Task to complete: In the entries below, find each line with the word "chain" and pull it out.

┌──

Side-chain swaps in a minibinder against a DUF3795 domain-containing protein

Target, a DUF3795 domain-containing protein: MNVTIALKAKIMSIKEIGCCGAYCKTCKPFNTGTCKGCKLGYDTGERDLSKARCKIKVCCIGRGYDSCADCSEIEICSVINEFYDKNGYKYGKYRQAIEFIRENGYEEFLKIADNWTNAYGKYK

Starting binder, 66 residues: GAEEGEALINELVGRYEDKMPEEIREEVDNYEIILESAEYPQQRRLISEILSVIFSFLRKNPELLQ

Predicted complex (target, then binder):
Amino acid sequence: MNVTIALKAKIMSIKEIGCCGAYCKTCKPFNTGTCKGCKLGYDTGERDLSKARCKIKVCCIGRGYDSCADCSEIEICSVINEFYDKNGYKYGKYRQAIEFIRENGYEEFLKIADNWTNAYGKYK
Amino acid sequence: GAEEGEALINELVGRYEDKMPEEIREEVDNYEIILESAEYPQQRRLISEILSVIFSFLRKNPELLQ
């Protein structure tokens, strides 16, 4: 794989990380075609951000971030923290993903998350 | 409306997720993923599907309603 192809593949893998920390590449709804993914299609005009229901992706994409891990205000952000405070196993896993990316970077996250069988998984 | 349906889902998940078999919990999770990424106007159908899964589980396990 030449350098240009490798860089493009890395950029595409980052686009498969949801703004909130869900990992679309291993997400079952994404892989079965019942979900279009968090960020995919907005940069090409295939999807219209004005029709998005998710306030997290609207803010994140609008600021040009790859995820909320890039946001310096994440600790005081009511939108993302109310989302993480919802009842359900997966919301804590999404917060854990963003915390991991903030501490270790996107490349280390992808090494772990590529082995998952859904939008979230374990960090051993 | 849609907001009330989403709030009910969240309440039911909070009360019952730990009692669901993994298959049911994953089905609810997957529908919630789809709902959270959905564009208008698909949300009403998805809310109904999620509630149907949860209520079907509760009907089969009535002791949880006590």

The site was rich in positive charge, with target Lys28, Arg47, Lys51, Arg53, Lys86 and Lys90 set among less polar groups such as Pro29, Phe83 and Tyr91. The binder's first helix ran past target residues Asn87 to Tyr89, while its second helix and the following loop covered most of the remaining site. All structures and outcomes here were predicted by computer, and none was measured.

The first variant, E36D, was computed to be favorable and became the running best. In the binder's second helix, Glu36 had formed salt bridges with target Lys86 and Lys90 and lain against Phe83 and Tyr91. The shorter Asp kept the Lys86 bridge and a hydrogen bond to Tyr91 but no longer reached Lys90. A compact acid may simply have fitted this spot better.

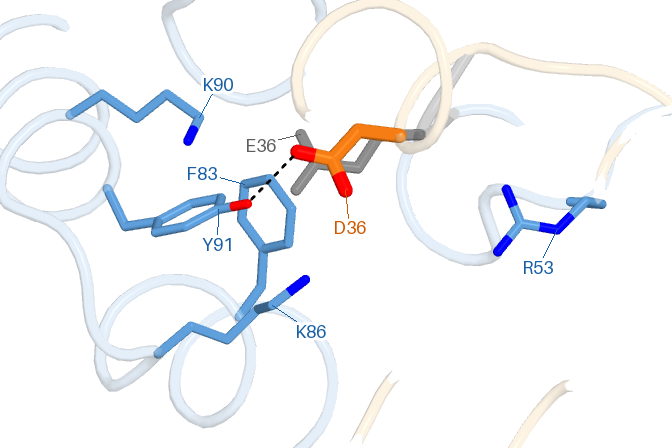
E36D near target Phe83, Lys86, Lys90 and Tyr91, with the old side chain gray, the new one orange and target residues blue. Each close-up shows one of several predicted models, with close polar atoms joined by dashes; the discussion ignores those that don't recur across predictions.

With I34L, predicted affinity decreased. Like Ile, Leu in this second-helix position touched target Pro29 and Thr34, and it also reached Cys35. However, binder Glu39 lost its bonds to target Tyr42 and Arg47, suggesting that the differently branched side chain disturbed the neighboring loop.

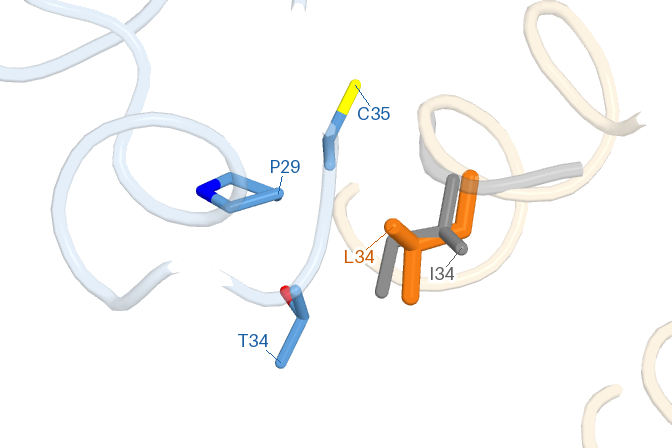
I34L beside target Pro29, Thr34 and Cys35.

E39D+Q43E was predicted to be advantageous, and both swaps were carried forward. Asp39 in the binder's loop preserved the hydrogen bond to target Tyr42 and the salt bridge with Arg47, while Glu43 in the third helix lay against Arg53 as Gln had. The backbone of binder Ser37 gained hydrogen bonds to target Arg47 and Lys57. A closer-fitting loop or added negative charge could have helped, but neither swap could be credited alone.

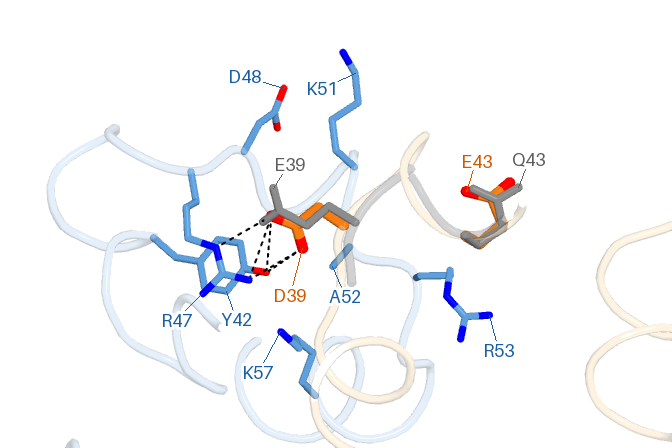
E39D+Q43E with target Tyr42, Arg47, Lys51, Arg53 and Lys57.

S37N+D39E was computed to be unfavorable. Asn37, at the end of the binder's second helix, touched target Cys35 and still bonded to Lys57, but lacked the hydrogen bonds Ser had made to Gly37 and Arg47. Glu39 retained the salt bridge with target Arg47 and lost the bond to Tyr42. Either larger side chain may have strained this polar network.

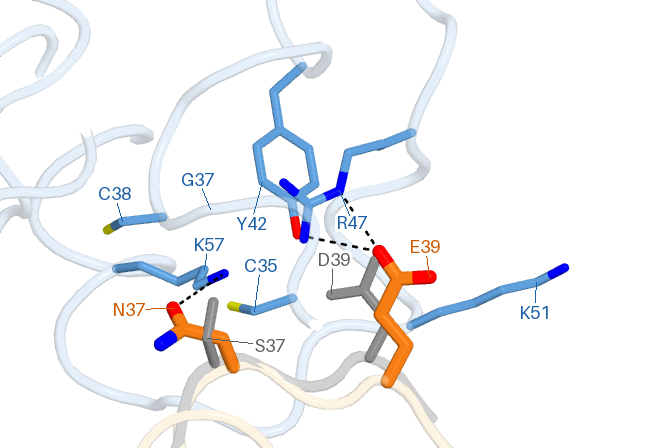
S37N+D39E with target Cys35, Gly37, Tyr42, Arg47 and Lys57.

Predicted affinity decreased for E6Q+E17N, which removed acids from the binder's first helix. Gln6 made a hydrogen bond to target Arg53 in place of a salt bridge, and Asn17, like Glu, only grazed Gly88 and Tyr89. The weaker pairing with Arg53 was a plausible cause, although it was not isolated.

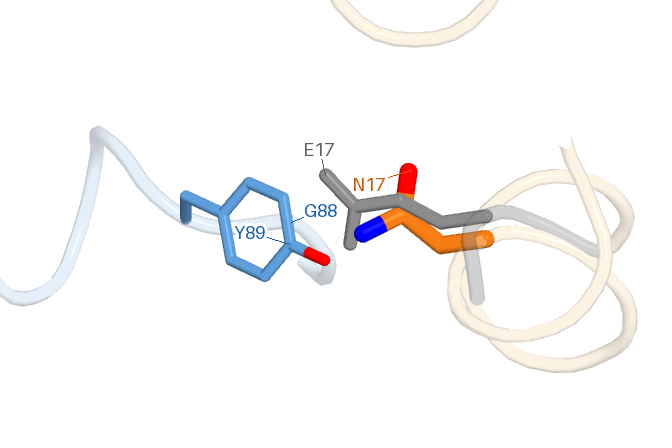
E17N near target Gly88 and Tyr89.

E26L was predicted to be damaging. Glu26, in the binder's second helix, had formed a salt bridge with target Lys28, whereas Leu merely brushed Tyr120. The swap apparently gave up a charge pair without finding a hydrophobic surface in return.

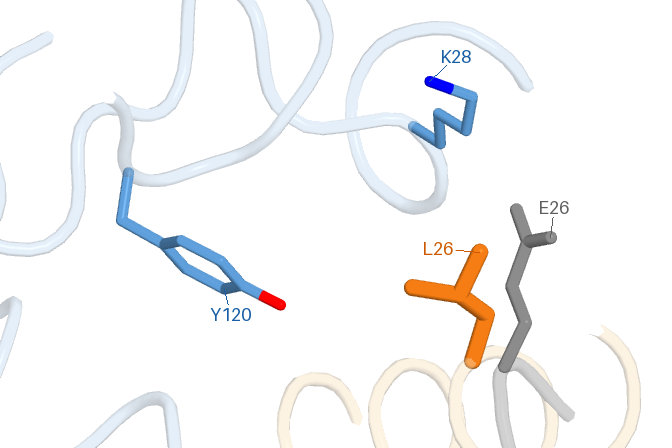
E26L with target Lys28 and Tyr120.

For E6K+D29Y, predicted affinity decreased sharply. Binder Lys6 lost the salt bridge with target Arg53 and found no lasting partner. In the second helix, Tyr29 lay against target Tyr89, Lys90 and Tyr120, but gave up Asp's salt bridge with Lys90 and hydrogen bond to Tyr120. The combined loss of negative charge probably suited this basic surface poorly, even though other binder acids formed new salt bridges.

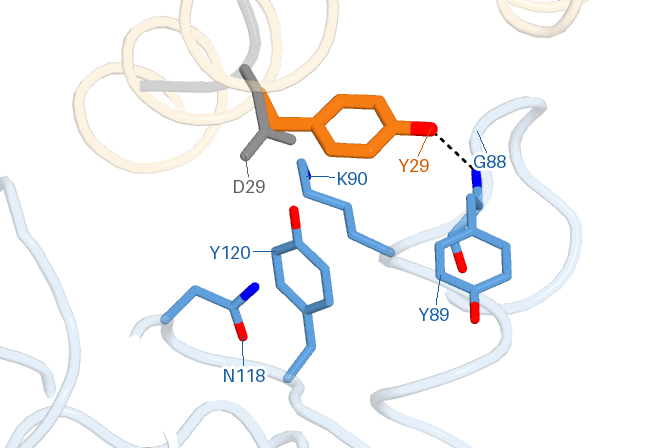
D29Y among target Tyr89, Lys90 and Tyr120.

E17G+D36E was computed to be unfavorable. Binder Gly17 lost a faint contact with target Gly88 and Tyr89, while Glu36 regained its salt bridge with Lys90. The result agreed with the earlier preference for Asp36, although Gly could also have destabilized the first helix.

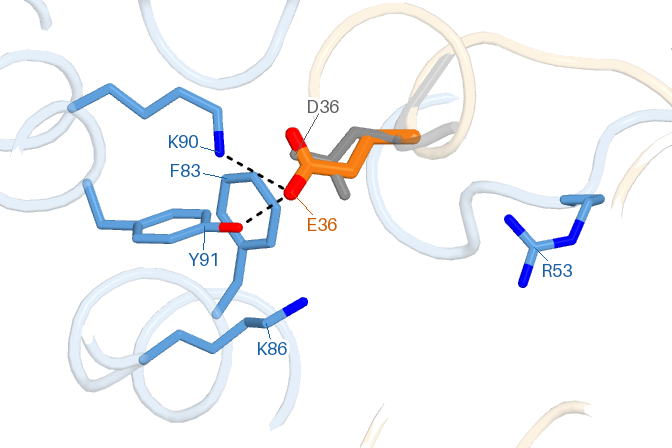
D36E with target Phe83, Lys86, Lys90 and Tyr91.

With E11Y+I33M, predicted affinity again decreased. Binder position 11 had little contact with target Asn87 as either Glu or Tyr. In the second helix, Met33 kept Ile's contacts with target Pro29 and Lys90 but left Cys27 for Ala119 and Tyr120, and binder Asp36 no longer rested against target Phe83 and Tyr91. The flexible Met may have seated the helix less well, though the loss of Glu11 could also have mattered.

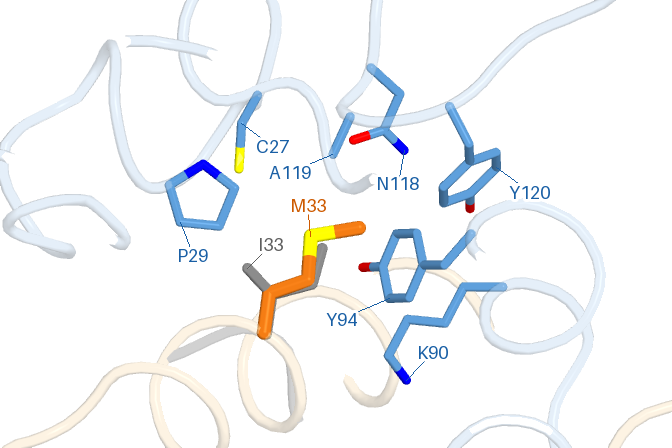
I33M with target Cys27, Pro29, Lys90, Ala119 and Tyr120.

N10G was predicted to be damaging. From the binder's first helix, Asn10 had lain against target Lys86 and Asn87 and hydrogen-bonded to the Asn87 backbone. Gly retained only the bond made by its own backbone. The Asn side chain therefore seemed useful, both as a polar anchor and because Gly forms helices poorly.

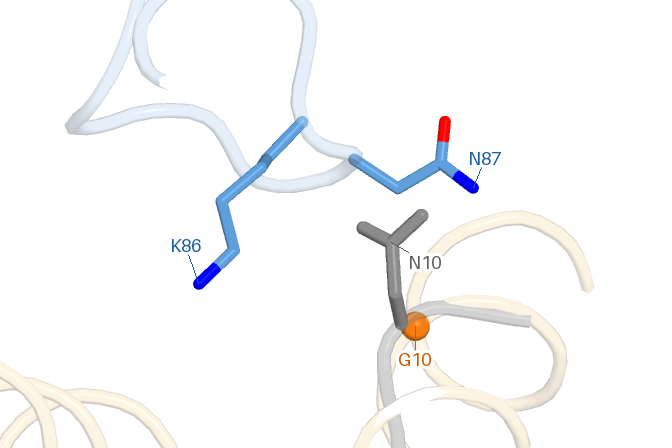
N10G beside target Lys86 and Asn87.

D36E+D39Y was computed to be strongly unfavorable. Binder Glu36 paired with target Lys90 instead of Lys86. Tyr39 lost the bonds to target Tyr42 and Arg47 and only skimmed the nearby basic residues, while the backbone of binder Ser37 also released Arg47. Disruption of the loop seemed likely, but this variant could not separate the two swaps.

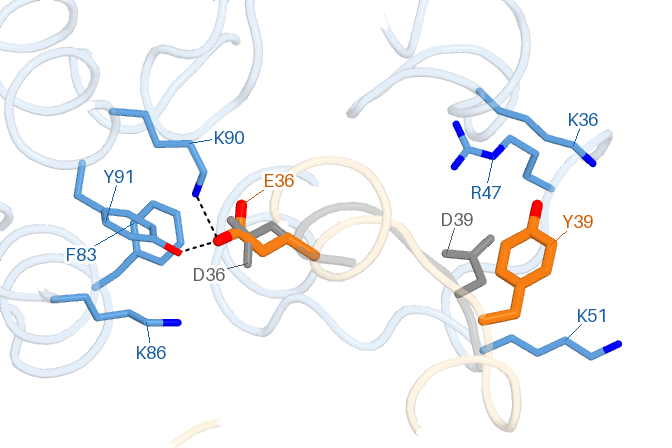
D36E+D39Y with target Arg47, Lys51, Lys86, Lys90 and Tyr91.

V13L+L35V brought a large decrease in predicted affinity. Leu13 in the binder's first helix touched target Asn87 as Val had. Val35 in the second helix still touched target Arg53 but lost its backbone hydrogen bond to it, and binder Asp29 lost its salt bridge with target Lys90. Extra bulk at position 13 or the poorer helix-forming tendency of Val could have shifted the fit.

└──

Problem solution:
Side-chain swaps in a minibinder against a DUF3795 domain-containing protein
E36D near target Phe83, Lys86, Lys90 and Tyr91, with the old side chain gray, the new one orange and target residues blue. Each close-up shows one of several predicted models, with close polar atoms joined by dashes; the discussion ignores those that don't recur across predictions.
With I34L, predicted affinity decreased. Like Ile, Leu in this second-helix position touched target Pro29 and Thr34, and it also reached Cys35. However, binder Glu39 lost its bonds to target Tyr42 and Arg47, suggesting that the differently branched side chain disturbed the neighboring loop.
S37N+D39E was computed to be unfavorable. Asn37, at the end of the binder's second helix, touched target Cys35 and still bonded to Lys57, but lacked the hydrogen bonds Ser had made to Gly37 and Arg47. Glu39 retained the salt bridge with target Arg47 and lost the bond to Tyr42. Either larger side chain may have strained this polar network.
N10G was predicted to be damaging. From the binder's first helix, Asn10 had lain against target Lys86 and Asn87 and hydrogen-bonded to the Asn87 backbone. Gly retained only the bond made by its own backbone. The Asn side chain therefore seemed useful, both as a polar anchor and because Gly forms helices poorly.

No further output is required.